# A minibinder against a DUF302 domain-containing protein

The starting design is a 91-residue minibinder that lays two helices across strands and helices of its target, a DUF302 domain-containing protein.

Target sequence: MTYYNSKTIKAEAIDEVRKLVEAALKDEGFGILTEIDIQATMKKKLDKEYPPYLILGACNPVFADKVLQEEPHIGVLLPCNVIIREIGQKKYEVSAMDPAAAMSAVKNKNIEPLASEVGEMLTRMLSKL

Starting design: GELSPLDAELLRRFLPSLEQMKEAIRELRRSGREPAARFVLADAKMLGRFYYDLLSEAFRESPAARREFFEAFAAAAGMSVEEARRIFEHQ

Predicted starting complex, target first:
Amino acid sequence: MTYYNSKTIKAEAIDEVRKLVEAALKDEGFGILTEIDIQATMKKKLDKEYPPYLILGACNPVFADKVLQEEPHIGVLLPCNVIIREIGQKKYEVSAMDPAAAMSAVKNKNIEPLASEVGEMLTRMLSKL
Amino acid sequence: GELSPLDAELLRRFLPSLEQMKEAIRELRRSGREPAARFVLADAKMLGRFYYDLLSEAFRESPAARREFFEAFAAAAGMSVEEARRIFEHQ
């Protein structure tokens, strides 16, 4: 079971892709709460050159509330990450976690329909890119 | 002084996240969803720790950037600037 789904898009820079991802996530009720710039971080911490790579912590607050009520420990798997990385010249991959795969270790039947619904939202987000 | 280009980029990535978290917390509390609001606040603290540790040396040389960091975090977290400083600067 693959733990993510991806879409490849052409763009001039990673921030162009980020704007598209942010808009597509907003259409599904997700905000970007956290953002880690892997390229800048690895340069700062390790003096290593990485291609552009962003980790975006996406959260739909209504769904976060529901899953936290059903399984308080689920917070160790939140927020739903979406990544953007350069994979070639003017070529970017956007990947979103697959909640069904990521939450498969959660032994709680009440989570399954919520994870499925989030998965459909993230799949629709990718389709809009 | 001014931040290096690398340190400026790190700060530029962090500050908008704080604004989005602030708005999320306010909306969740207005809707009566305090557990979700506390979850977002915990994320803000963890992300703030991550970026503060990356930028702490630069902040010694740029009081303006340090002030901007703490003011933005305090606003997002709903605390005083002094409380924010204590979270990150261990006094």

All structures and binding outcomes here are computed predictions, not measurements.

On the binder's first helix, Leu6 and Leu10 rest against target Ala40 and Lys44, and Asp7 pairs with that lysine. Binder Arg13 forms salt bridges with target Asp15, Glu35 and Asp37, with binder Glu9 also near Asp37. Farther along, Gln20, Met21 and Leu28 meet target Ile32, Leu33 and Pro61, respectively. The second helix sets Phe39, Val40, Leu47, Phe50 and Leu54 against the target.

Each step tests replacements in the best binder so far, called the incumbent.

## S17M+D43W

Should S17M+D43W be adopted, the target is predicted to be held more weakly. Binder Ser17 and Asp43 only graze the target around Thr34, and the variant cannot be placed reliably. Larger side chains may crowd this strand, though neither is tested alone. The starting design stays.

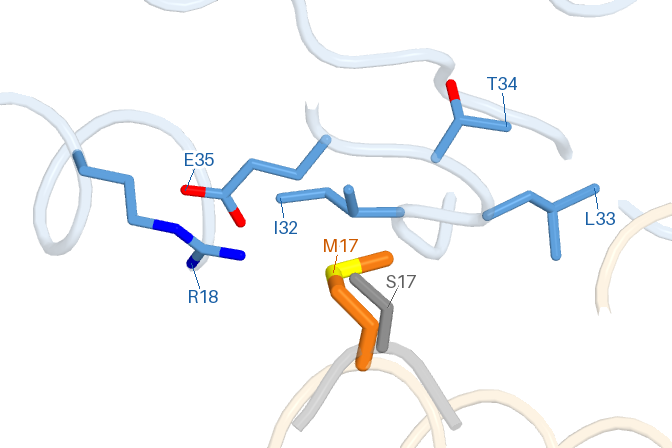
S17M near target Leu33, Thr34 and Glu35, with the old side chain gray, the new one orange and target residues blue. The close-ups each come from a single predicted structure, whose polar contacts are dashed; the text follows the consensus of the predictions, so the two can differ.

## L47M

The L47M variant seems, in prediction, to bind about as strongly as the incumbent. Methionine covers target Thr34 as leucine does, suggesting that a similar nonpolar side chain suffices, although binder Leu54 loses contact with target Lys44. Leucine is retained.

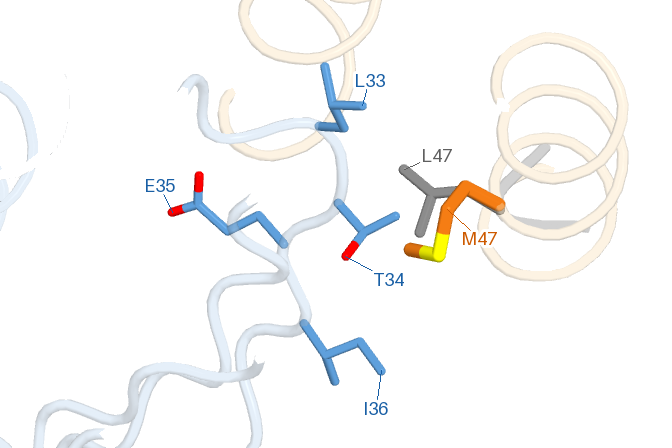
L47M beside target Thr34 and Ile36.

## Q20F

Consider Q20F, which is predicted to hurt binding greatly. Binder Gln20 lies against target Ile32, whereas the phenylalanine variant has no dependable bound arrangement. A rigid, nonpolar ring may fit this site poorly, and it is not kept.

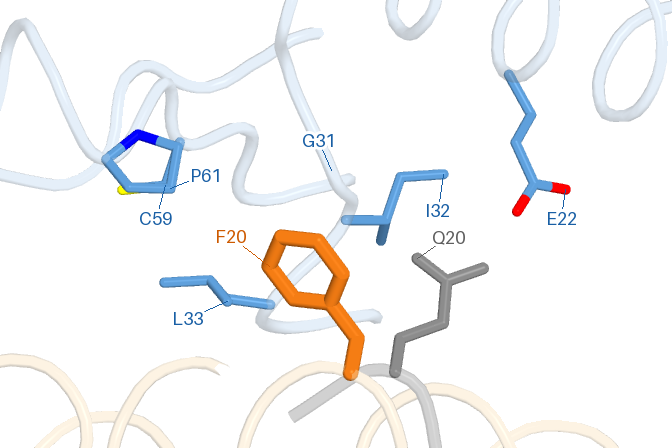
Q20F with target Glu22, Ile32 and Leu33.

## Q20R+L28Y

**Instructions to follow**: Check every line above for the string "sequence" and state how many have it, with no other words.

**Task answer**: 3